_What to do_
Where a line of the data below has the string "among", copy that line.

(Collection entries)
"""

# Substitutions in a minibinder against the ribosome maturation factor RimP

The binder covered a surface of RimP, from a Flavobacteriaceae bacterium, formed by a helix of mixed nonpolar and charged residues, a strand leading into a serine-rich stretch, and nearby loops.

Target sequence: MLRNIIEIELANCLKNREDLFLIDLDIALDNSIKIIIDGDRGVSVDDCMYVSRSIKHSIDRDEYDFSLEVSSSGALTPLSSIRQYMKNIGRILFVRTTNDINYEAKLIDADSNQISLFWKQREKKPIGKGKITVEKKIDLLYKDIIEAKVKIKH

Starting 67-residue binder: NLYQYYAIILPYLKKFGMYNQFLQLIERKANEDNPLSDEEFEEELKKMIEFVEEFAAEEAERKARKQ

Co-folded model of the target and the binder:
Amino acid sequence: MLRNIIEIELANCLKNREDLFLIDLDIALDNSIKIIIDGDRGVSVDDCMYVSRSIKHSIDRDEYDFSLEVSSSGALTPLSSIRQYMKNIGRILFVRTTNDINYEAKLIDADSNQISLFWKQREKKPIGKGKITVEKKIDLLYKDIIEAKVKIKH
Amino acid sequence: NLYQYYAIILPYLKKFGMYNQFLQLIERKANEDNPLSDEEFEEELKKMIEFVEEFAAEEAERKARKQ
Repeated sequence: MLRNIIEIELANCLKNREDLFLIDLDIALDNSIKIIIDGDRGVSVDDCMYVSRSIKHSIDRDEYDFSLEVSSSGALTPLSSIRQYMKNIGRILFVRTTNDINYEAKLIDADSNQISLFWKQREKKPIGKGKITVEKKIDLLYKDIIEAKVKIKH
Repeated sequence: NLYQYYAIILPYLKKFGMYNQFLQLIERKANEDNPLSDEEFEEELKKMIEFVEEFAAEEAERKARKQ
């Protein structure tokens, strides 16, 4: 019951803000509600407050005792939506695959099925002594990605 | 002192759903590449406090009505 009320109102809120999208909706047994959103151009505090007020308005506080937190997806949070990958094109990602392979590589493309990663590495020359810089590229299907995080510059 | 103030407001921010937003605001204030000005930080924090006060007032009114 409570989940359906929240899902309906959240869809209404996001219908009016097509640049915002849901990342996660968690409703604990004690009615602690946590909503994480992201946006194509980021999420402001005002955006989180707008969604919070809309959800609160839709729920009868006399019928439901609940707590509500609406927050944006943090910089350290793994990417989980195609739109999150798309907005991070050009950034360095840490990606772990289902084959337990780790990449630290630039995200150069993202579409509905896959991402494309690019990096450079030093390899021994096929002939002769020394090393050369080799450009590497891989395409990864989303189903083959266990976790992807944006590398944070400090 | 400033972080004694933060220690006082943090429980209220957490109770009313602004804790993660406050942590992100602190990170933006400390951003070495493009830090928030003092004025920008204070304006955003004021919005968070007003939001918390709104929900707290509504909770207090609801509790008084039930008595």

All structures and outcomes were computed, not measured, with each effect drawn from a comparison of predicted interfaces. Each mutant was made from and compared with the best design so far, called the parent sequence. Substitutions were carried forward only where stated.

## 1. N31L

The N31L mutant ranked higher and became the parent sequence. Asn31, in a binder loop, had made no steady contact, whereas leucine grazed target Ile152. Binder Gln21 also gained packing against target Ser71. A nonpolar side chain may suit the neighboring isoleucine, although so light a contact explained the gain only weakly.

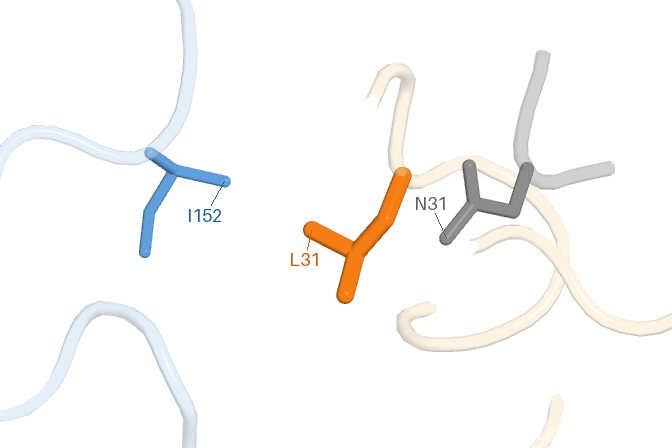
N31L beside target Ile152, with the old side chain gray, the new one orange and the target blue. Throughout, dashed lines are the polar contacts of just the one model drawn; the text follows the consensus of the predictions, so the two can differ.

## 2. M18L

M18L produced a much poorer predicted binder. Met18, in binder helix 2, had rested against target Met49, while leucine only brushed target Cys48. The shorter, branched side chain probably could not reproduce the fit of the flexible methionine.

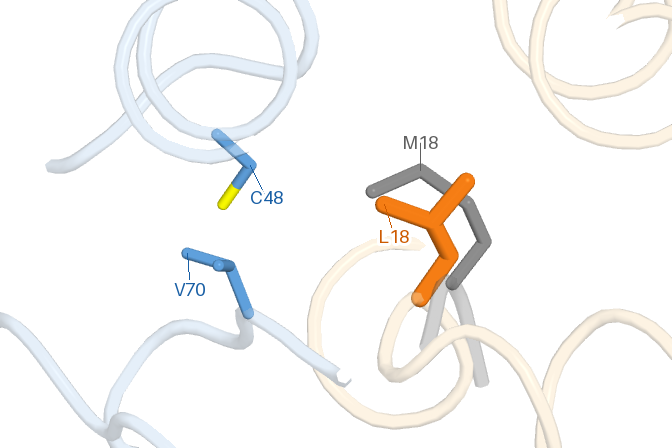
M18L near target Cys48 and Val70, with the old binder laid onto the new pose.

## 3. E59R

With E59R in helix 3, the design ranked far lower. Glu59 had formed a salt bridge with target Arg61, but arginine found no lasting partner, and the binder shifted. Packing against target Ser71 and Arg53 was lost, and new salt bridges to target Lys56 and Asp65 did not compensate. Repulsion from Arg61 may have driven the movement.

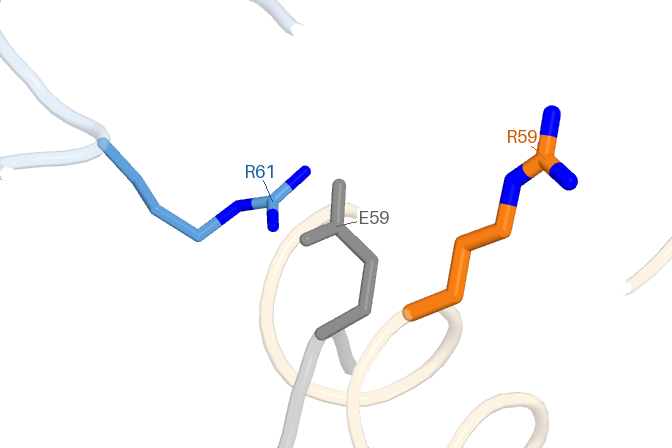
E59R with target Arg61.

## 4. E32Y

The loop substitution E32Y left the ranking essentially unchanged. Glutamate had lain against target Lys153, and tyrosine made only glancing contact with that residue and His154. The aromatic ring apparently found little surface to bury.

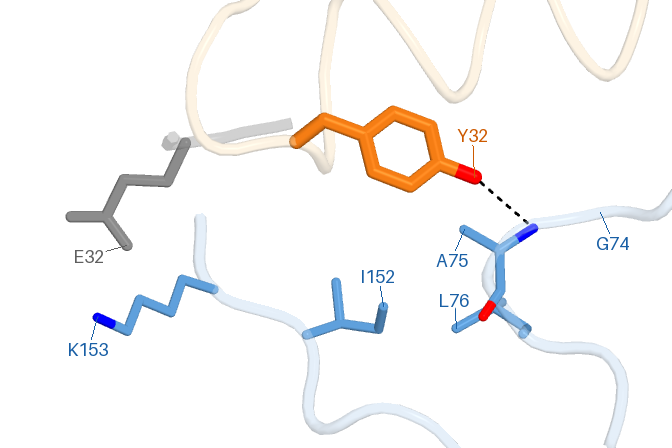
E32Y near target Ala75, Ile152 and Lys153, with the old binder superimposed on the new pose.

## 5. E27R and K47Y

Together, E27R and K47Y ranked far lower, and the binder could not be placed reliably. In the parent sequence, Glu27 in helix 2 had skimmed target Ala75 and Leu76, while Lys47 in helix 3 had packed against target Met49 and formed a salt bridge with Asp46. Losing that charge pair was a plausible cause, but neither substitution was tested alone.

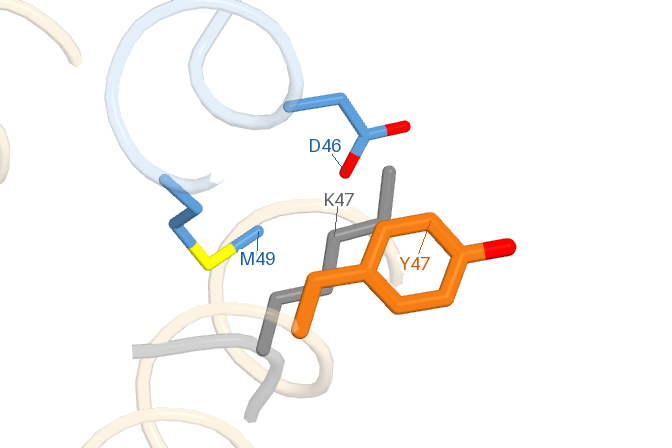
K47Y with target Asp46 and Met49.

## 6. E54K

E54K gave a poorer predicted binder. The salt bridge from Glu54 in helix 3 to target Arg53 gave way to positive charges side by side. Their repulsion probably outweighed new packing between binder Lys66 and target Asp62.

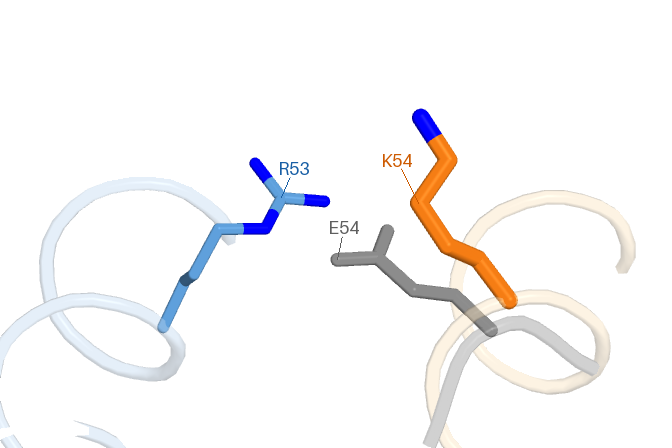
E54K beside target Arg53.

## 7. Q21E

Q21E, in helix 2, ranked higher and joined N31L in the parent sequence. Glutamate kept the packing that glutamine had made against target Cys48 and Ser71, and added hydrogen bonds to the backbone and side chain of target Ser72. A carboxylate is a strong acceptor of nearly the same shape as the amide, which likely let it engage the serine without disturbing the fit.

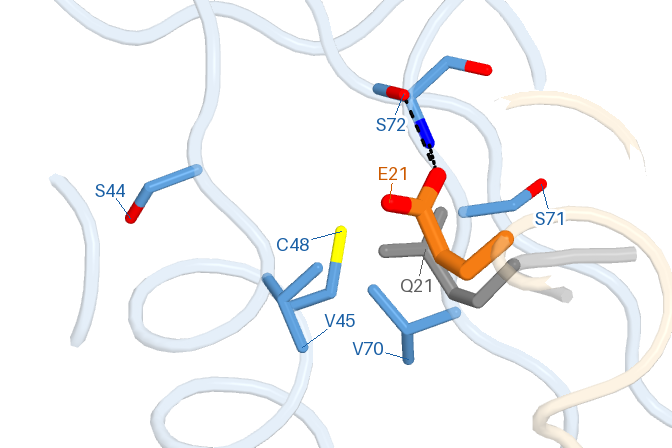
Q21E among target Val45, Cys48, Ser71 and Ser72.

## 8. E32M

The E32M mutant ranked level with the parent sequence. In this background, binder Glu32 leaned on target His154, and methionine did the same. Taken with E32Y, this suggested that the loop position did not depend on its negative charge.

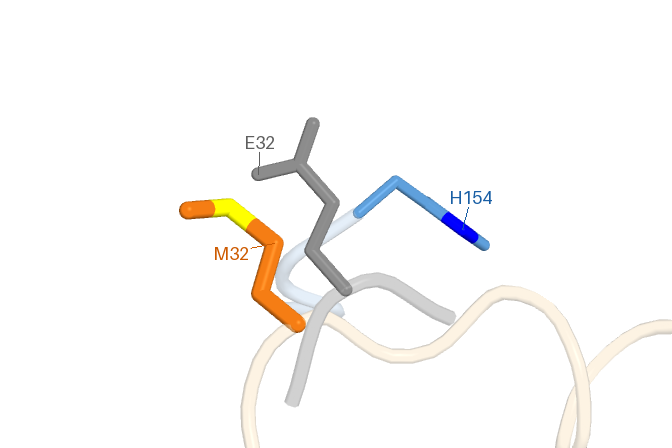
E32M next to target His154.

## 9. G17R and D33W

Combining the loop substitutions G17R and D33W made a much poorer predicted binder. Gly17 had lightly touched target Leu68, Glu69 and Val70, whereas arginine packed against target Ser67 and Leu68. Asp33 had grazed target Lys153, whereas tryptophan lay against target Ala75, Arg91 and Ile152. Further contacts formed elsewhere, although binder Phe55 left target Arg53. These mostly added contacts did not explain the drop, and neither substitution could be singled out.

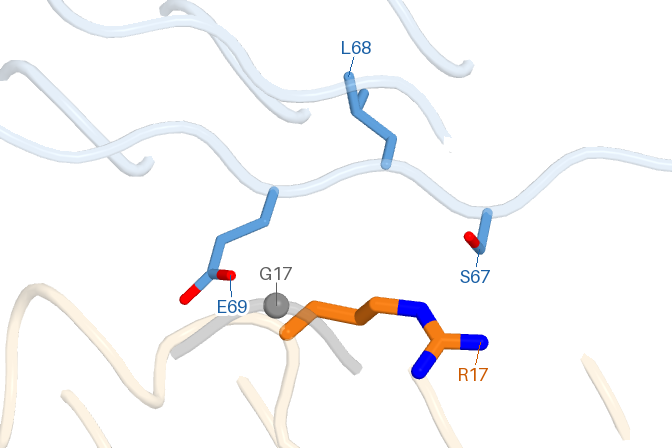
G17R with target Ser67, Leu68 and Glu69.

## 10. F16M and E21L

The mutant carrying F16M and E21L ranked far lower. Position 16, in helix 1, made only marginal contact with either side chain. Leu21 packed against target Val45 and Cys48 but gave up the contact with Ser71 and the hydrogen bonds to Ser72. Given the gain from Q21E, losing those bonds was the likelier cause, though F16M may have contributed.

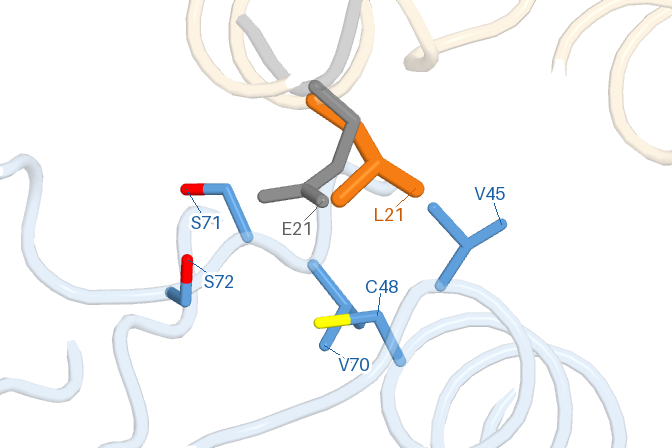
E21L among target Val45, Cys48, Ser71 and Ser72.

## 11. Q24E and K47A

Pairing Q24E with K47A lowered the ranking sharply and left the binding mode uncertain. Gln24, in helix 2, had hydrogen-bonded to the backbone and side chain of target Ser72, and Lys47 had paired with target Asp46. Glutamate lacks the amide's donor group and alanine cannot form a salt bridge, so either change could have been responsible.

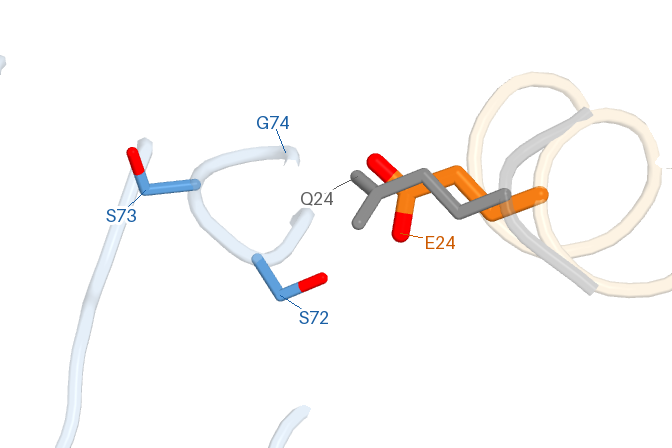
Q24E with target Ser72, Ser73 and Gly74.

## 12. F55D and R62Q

"""

_Task response_
Q21E among target Val45, Cys48, Ser71 and Ser72.
E21L among target Val45, Cys48, Ser71 and Ser72.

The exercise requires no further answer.